RECORDS SHOWN

>>>

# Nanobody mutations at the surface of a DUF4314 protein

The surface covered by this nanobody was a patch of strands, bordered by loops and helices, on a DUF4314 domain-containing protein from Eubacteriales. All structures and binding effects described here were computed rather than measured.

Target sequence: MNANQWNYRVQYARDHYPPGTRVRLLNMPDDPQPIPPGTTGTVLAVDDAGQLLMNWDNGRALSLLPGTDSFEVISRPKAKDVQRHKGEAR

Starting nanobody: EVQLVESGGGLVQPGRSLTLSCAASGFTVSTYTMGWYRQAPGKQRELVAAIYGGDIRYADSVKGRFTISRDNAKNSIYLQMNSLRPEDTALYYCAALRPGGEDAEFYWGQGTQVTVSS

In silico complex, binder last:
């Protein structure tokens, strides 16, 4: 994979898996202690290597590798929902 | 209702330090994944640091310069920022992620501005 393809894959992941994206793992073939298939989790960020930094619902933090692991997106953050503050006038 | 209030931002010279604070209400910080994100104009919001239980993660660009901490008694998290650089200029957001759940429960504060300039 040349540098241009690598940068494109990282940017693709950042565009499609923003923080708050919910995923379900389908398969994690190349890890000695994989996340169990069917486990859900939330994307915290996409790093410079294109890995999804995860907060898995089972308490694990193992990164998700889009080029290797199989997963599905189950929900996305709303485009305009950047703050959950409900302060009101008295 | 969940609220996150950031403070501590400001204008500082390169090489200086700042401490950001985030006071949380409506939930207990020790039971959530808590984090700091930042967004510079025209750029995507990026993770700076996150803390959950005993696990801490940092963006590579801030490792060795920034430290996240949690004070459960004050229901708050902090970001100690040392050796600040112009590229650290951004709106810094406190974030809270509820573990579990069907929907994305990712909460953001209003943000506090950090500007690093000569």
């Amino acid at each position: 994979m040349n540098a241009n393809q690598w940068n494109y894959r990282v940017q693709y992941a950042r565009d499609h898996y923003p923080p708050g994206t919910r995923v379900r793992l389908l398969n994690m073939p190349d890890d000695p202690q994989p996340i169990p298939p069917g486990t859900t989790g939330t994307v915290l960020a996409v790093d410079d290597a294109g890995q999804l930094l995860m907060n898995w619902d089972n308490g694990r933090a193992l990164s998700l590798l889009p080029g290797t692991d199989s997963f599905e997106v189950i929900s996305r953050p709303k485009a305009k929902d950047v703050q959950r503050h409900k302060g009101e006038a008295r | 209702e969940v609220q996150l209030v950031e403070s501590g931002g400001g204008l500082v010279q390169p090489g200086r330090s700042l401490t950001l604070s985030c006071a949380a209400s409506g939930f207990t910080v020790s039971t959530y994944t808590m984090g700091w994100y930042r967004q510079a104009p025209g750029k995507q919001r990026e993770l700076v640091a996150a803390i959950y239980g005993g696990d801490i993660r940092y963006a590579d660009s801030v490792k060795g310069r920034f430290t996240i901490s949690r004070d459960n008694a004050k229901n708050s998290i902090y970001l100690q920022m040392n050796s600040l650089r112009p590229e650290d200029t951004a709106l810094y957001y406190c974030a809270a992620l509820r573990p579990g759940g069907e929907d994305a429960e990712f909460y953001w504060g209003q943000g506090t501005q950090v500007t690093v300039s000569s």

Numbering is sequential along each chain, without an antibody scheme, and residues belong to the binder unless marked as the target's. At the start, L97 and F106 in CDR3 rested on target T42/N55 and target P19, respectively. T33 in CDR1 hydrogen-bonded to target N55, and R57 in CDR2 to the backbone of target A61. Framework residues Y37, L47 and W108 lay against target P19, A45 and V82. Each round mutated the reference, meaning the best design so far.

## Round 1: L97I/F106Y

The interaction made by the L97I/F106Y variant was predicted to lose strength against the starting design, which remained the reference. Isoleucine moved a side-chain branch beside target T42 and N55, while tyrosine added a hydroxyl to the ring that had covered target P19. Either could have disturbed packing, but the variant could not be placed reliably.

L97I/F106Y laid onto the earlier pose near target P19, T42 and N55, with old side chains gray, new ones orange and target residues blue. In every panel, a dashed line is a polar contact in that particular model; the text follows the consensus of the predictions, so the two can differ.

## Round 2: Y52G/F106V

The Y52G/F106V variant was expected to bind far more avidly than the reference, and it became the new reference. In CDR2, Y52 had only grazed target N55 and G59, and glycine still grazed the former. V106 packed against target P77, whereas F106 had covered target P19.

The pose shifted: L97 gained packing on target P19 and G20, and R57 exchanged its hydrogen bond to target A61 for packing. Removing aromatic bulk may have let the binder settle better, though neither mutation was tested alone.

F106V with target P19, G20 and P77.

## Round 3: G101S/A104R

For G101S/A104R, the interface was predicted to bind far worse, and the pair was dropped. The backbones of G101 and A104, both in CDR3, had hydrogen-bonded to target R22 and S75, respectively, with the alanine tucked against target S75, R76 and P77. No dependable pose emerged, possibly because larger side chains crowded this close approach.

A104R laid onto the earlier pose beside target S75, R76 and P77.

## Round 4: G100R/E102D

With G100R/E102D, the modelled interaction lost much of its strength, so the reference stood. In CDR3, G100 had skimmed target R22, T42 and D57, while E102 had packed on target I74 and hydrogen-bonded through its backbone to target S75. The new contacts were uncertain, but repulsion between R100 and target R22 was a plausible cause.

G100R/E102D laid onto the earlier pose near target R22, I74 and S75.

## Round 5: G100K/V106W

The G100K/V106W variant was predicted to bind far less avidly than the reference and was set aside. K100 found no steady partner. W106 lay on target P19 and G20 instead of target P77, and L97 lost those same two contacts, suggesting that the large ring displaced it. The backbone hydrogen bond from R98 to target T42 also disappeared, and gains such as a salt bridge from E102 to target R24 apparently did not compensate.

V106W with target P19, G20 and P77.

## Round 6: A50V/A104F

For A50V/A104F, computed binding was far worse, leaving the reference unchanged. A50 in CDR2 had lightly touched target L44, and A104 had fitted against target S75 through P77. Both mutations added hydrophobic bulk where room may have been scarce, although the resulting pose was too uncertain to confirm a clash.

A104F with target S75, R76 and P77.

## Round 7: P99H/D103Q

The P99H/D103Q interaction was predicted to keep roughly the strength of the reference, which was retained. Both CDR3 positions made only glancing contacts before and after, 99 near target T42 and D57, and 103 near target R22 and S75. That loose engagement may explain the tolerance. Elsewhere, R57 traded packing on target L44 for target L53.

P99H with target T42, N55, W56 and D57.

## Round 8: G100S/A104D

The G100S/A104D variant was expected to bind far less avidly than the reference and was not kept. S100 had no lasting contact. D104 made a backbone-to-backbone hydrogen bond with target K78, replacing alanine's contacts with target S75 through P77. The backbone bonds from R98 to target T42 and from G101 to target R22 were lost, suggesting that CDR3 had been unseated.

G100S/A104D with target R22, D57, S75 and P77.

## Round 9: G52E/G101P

<<<

WHAT IS NEEDED
Restate word for word the lines in the material above from the one with "## Round 4: G100R/E102D" to the one with "## Round 5: G100K/V106W"; both of those lines count, and nothing else does.

OUTPUT OF THE EXERCISE
## Round 4: G100R/E102D

With G100R/E102D, the modelled interaction lost much of its strength, so the reference stood. In CDR3, G100 had skimmed target R22, T42 and D57, while E102 had packed on target I74 and hydrogen-bonded through its backbone to target S75. The new contacts were uncertain, but repulsion between R100 and target R22 was a plausible cause.

G100R/E102D laid onto the earlier pose near target R22, I74 and S75.

## Round 5: G100K/V106W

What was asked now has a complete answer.